Items from a dataset:

== Segment start ==

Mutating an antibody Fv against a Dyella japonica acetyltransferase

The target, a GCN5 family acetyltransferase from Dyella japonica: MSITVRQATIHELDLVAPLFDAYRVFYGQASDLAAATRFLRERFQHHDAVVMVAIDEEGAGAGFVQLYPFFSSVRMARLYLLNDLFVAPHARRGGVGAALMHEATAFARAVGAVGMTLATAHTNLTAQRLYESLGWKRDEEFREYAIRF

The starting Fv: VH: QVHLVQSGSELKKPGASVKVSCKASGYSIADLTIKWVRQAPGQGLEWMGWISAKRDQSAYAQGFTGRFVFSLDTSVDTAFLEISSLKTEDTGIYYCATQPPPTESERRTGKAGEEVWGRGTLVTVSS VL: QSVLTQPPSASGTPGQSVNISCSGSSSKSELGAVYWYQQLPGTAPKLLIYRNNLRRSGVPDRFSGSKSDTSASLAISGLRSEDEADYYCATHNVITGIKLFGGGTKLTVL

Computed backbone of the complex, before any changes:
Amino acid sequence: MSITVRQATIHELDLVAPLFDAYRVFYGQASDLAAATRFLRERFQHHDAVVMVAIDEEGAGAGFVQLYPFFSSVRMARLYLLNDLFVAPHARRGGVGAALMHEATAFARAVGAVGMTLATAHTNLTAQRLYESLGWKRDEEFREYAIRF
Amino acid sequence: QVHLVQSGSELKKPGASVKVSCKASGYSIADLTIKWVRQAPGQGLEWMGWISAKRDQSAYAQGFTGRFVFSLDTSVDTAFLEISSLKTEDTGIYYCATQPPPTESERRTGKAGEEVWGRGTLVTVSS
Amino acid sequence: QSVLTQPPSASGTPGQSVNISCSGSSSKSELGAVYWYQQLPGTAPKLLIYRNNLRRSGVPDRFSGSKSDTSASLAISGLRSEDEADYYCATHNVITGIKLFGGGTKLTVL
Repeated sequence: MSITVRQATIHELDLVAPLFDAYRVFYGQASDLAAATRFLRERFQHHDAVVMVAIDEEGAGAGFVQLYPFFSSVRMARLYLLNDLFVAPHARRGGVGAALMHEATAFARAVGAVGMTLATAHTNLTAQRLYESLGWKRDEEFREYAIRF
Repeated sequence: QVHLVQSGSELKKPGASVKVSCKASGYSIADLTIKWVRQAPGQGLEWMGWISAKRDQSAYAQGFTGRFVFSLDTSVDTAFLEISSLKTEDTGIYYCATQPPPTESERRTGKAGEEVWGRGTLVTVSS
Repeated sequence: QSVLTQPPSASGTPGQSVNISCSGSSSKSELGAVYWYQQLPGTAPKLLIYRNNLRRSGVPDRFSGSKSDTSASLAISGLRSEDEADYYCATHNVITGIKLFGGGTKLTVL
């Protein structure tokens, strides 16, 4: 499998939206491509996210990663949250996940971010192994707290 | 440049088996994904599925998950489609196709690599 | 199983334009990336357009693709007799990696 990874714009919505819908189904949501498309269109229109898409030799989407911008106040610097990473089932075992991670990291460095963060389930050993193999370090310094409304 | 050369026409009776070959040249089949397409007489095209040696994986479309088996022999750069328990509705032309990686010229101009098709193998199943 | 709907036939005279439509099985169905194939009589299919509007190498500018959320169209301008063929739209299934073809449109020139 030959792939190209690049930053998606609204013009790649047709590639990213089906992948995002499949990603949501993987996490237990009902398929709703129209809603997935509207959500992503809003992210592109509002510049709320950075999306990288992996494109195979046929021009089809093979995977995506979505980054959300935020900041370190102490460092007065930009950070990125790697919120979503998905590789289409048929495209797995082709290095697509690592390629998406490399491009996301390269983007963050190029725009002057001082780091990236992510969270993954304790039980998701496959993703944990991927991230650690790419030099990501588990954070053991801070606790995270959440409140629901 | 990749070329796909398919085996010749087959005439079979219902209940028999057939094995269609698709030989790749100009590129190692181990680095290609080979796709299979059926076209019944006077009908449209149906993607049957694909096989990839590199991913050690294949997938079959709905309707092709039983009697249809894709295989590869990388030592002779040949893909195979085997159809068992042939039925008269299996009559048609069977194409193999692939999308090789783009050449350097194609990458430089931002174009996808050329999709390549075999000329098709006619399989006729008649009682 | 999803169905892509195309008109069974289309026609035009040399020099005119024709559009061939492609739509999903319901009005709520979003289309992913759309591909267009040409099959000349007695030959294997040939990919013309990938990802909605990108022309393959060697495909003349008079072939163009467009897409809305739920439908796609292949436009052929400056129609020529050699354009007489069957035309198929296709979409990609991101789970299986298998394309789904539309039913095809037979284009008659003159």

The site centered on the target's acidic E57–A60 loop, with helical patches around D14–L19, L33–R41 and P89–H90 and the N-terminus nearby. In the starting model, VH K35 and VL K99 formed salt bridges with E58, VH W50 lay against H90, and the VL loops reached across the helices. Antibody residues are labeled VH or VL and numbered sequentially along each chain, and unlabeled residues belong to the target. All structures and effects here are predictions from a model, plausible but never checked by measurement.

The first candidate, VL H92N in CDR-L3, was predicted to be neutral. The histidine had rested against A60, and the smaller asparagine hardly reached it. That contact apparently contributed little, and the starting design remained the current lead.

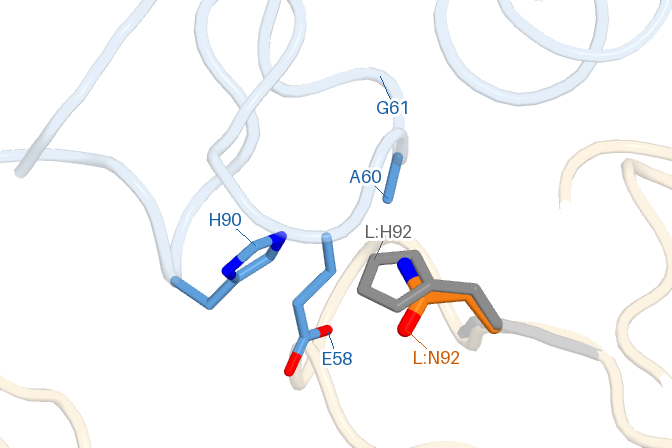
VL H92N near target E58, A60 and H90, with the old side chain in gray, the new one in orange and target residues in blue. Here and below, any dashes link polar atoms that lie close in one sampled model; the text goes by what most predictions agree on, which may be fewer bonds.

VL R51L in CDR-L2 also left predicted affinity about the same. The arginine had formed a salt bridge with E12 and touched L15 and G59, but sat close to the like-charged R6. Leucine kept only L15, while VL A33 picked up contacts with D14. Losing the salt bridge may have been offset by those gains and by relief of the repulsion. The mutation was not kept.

== Segment end ==

» What the task requires
Whichever lines of the records above hold the word "Repeated" should all be copied out.

» Completed task
Repeated sequence: MSITVRQATIHELDLVAPLFDAYRVFYGQASDLAAATRFLRERFQHHDAVVMVAIDEEGAGAGFVQLYPFFSSVRMARLYLLNDLFVAPHARRGGVGAALMHEATAFARAVGAVGMTLATAHTNLTAQRLYESLGWKRDEEFREYAIRF
Repeated sequence: QVHLVQSGSELKKPGASVKVSCKASGYSIADLTIKWVRQAPGQGLEWMGWISAKRDQSAYAQGFTGRFVFSLDTSVDTAFLEISSLKTEDTGIYYCATQPPPTESERRTGKAGEEVWGRGTLVTVSS
Repeated sequence: QSVLTQPPSASGTPGQSVNISCSGSSSKSELGAVYWYQQLPGTAPKLLIYRNNLRRSGVPDRFSGSKSDTSASLAISGLRSEDEADYYCATHNVITGIKLFGGGTKLTVL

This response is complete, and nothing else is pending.